*TASK DESCRIPTION:*
For this exercise, return only the lines in the records below from the one holding "Researcher: Is binding gained or reduced with Val108" through the one holding "Researcher: Does Asn106", including both, exactly as they appear and without pictures.

*Data excerpts:*

□ □ □ □ □

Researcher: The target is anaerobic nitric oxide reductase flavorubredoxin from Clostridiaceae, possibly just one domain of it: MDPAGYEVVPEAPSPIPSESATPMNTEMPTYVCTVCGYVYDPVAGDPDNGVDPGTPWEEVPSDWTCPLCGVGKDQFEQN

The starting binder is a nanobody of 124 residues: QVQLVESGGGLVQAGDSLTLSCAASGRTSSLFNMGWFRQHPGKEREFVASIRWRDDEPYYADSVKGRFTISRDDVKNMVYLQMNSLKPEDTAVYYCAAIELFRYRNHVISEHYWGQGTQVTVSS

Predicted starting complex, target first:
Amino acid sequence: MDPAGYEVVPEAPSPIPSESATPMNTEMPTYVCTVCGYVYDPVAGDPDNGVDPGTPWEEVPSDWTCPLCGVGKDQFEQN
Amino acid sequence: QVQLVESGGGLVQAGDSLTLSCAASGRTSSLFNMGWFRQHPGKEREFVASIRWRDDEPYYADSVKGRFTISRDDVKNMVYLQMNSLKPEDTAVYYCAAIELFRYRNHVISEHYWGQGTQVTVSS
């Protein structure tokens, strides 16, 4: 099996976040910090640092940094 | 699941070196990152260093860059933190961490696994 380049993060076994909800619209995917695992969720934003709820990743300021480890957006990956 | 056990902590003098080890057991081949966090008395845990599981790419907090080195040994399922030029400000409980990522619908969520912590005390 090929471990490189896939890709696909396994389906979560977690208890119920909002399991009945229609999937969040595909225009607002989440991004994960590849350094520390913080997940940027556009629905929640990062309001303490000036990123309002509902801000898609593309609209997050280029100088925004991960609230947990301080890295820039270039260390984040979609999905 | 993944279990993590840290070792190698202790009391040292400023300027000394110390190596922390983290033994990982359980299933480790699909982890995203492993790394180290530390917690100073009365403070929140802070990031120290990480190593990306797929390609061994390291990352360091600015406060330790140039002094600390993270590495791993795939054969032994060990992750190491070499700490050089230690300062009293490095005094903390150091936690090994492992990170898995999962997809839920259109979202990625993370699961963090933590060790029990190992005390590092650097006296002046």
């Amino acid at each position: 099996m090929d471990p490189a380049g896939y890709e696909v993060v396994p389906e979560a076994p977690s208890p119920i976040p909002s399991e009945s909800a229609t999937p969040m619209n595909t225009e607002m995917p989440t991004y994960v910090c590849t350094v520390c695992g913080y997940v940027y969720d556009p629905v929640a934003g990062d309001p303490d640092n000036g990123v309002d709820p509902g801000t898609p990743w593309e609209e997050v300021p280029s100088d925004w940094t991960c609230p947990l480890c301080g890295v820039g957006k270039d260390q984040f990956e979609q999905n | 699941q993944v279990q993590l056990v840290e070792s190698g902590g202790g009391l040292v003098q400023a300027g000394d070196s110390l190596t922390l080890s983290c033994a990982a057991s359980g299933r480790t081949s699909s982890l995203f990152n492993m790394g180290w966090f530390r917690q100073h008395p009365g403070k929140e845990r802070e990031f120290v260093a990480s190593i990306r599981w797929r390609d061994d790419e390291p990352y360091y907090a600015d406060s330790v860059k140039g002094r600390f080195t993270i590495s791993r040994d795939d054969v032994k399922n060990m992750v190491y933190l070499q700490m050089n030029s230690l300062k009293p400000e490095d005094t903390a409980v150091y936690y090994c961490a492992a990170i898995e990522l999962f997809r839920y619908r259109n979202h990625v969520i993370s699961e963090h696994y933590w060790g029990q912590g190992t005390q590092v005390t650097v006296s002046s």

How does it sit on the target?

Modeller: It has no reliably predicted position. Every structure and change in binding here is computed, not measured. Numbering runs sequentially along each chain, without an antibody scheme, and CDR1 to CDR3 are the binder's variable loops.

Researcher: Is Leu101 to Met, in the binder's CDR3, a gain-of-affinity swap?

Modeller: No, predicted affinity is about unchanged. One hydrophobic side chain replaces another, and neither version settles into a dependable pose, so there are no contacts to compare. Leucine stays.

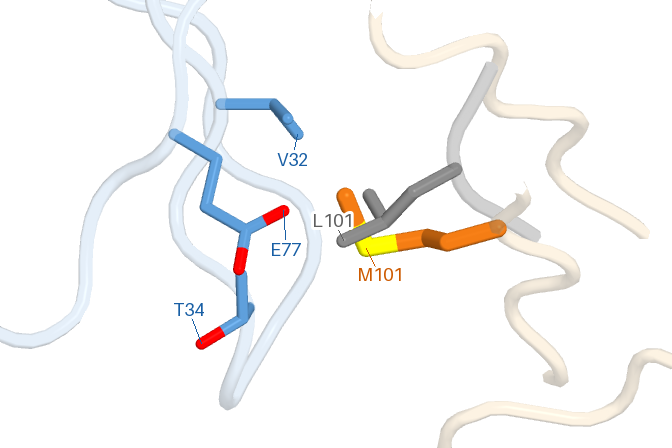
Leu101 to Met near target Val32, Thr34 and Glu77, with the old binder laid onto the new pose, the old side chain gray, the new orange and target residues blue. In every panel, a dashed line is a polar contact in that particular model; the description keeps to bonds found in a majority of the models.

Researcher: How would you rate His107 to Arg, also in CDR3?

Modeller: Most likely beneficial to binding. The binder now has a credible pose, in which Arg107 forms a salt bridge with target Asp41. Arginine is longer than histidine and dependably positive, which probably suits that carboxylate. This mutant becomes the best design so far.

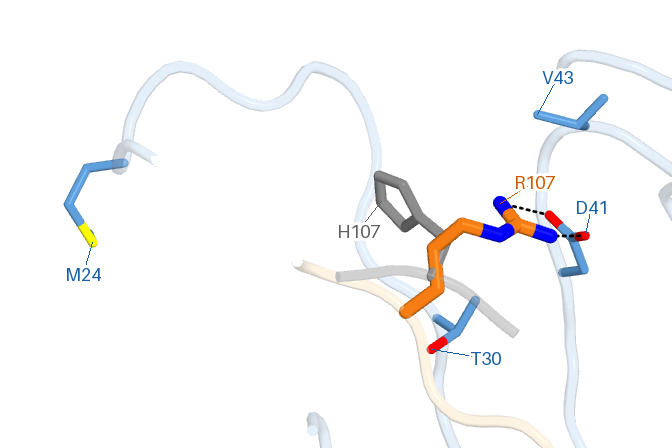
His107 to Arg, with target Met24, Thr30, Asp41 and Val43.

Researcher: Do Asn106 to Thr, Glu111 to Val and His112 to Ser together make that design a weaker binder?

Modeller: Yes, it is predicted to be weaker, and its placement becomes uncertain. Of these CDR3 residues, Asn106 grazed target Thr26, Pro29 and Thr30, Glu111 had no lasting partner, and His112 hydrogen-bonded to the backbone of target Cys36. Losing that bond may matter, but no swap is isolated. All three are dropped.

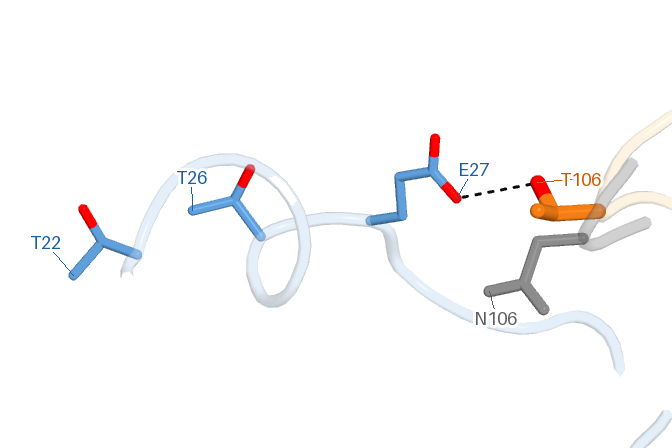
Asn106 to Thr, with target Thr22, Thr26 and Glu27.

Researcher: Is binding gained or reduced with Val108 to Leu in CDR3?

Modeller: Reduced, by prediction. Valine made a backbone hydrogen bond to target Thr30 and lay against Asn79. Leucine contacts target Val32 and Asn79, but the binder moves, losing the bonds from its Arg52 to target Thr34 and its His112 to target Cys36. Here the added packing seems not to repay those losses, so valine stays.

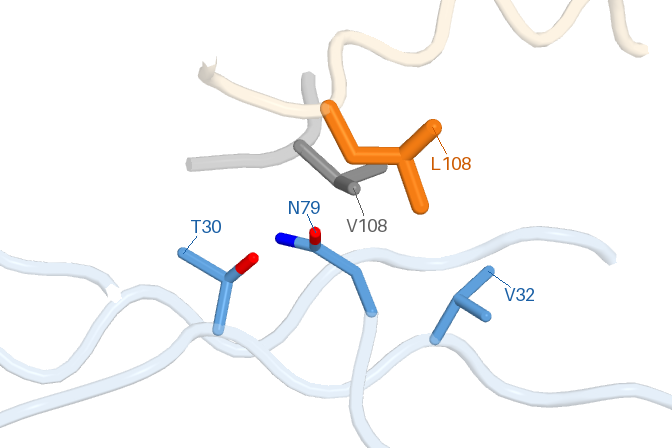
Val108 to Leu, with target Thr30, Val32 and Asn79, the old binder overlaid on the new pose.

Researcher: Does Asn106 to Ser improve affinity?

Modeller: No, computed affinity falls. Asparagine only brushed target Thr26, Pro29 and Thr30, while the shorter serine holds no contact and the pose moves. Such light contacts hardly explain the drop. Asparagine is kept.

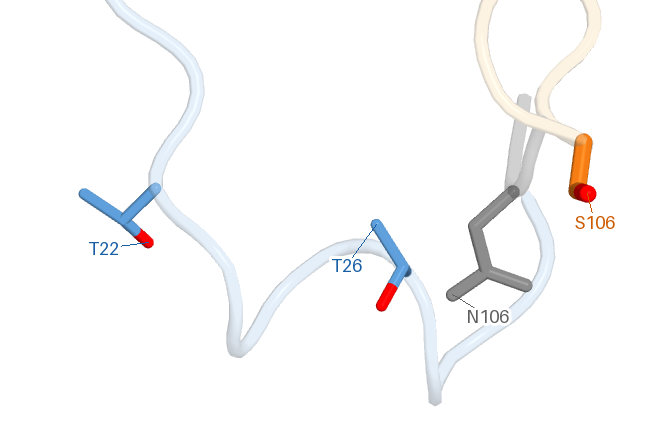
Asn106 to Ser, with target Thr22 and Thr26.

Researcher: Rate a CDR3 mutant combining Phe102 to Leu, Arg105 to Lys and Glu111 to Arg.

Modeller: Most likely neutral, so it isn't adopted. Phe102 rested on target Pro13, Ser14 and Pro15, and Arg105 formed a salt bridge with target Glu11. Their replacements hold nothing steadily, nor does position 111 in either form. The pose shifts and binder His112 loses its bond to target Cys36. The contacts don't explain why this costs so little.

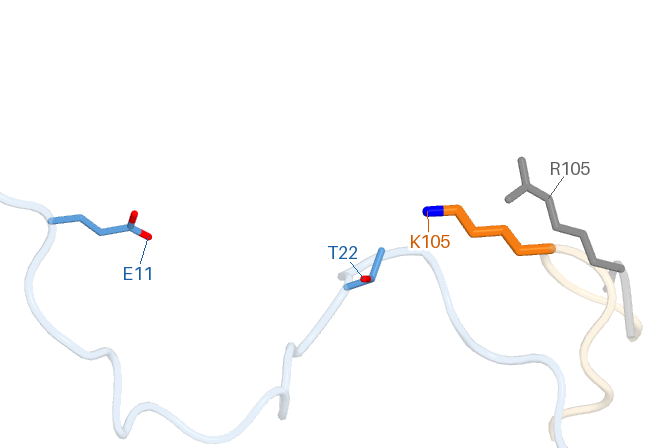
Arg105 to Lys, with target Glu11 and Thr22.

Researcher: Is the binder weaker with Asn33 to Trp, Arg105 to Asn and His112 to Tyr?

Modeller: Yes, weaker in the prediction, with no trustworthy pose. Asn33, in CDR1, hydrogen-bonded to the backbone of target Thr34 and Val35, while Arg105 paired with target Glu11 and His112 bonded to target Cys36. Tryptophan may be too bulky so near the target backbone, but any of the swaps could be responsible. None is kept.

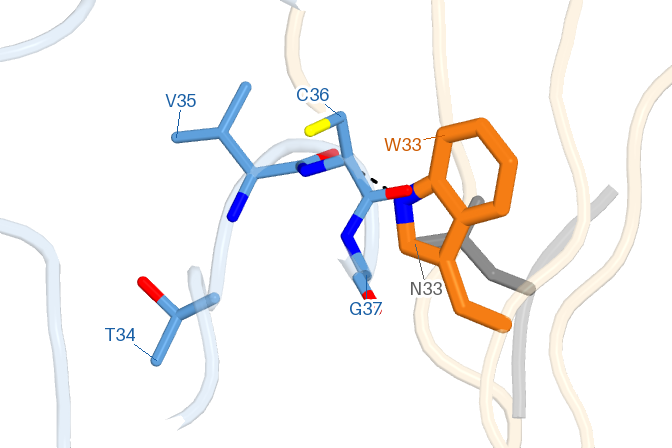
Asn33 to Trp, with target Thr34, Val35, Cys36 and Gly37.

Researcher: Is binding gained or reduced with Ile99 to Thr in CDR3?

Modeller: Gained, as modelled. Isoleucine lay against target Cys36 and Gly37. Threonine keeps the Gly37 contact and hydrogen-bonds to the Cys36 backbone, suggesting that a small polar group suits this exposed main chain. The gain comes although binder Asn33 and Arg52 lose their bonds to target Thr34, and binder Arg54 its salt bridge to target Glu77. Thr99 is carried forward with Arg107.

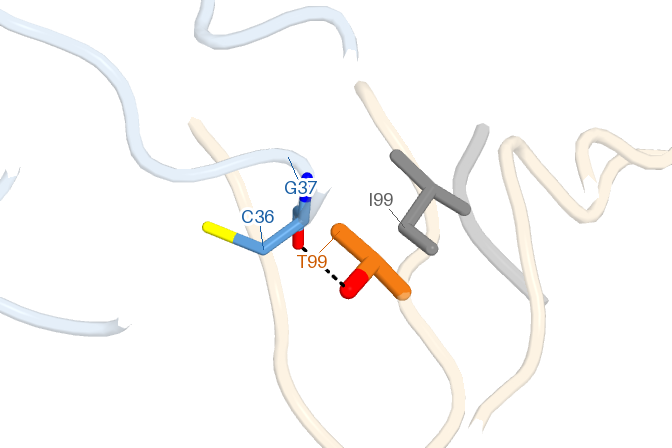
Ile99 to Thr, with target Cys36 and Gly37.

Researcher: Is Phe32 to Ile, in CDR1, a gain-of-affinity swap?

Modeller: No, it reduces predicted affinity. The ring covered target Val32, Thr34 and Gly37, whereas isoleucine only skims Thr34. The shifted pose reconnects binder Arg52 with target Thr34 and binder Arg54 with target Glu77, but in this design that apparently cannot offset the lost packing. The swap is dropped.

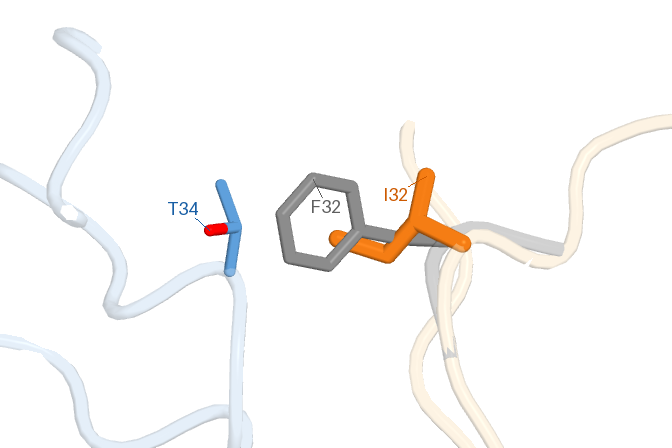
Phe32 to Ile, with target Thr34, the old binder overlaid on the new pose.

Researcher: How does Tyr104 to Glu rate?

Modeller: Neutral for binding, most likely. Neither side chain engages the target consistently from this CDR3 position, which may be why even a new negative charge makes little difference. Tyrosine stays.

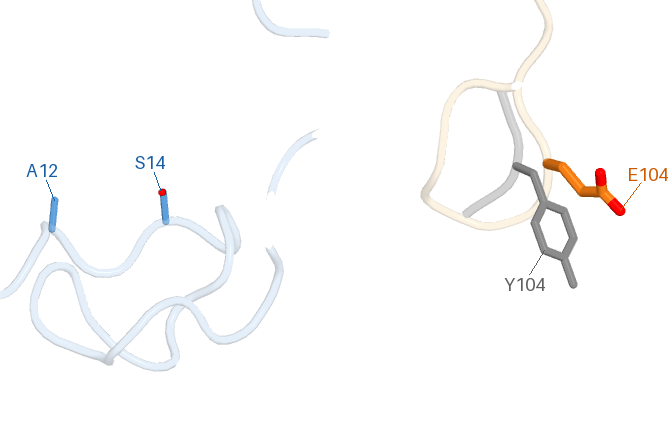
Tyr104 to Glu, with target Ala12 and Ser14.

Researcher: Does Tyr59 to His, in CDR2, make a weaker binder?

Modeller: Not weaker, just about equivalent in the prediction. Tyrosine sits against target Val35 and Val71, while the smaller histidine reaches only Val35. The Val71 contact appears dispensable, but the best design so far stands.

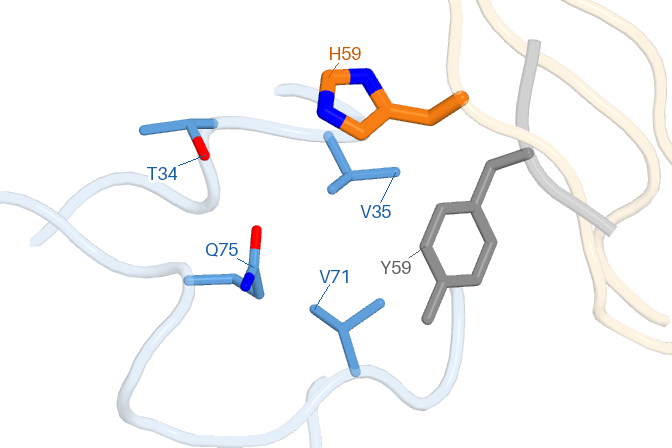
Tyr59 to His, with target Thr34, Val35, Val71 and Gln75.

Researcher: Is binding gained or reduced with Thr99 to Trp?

□ □ □ □ □

*FINISHED EXERCISE:*
Researcher: Is binding gained or reduced with Val108 to Leu in CDR3?

Modeller: Reduced, by prediction. Valine made a backbone hydrogen bond to target Thr30 and lay against Asn79. Leucine contacts target Val32 and Asn79, but the binder moves, losing the bonds from its Arg52 to target Thr34 and its His112 to target Cys36. Here the added packing seems not to repay those losses, so valine stays.

Val108 to Leu, with target Thr30, Val32 and Asn79, the old binder overlaid on the new pose.

Researcher: Does Asn106 to Ser improve affinity?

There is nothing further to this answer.